Adidas just released a bold new ad for their new sports bra collection.
On Feb. 9, the retailer took to Twitter to share a grid photo of 25 different pairs of bare breasts as a way to illustrate how every body is different.
“We believe women’s breasts in all shapes and sizes deserve support and comfort,” Adidas captioned the post. “Which is why our new sports bra range contains 43 styles, so everyone can find the right fit for them.”
They also linked out to the new collection, alongside the hashtag #SupportIsEverything.
The reactions to the new ad on Twitter were mixed. Some celebrated the message, with one Twitter user writing, “This is major. Well done Adidas!” Another shared, “As a father of two daughters that played sports this is way overdue. Thank you. A lot of girls give up sports because they can’t find the right fit to stay comfortable.”
However, not everyone was as thrilled. One person wrote, “I’m all for boobies and positivity but like … what are they selling? Shouldn’t it at least show how their ‘body-positive’ bras support all different kinds of boobies? Or is this just another shock ad designed only to generate revenue by using women’s bodies? Exhausting.”
The same user then tweeted a photo of Adidas’s collection, which features women of relatively the same size and shape.
Another added, “It’s just a REALLY good thing I didn’t scroll by this while in an office setting. And, yes, I believe the human body is beautiful, it doesn’t mean I need or want to see the parts meant for their husbands and babies.”

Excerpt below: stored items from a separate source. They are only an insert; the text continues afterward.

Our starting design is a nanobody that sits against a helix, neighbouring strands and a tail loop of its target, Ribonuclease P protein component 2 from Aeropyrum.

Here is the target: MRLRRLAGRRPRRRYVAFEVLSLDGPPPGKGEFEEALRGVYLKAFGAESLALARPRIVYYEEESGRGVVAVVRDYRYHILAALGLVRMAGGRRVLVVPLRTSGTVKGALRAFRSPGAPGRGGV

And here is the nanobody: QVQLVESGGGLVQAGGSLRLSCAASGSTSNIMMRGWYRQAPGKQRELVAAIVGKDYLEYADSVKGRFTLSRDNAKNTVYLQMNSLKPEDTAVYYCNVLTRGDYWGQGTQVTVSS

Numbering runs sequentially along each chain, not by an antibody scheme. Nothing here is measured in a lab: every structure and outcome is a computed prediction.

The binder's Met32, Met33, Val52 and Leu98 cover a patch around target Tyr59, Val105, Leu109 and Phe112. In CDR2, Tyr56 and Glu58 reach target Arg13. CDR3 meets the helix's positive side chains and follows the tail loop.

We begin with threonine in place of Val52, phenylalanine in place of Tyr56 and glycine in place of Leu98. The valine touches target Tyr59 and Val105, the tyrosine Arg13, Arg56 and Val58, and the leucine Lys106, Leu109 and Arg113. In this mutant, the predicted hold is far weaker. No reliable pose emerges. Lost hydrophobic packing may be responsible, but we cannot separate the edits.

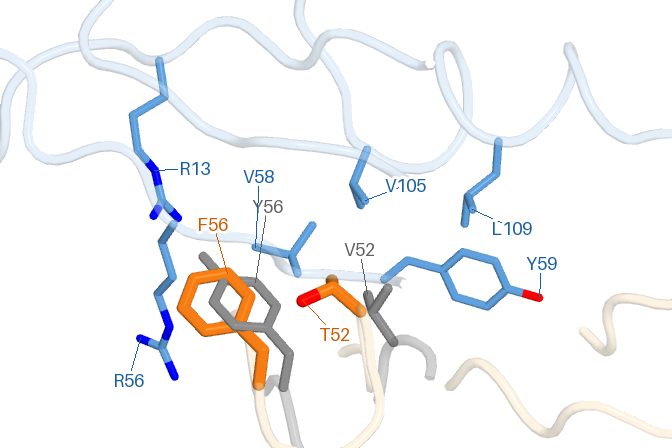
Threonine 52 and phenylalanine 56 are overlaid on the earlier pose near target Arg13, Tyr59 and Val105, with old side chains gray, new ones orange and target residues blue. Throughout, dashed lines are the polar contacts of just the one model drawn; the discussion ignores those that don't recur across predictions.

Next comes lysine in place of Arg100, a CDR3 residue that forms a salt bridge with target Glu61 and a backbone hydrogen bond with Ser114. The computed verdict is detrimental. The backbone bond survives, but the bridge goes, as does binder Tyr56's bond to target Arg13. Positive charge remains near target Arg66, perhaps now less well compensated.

The brand defended their ad in several follow-up tweets, writing, “It’s important to normalize the human body and help inspire future generations to feel confident and unashamed.”
They also added, “It’s perfectly natural to have breasts. We are happy to celebrate that and won’t be taking this down so we can keep doing so,” and, “We want future generations to feel body-confident, which is why this gallery is so important to share.”
Adidas isn’t the first major company to make a push for inclusivity. Recently, Victoria’s Secret underwent a major rebranding campaign, in which they launched the VS Collective — a group of individuals like Priyanka Chopra, Megan Rapinoe, Bella Hadid, Amanda de Cadenet and Adut Akech — to replace their Victoria’s Secret Angels. The push was made to honor the diversity of bodies, ethnicities and genders.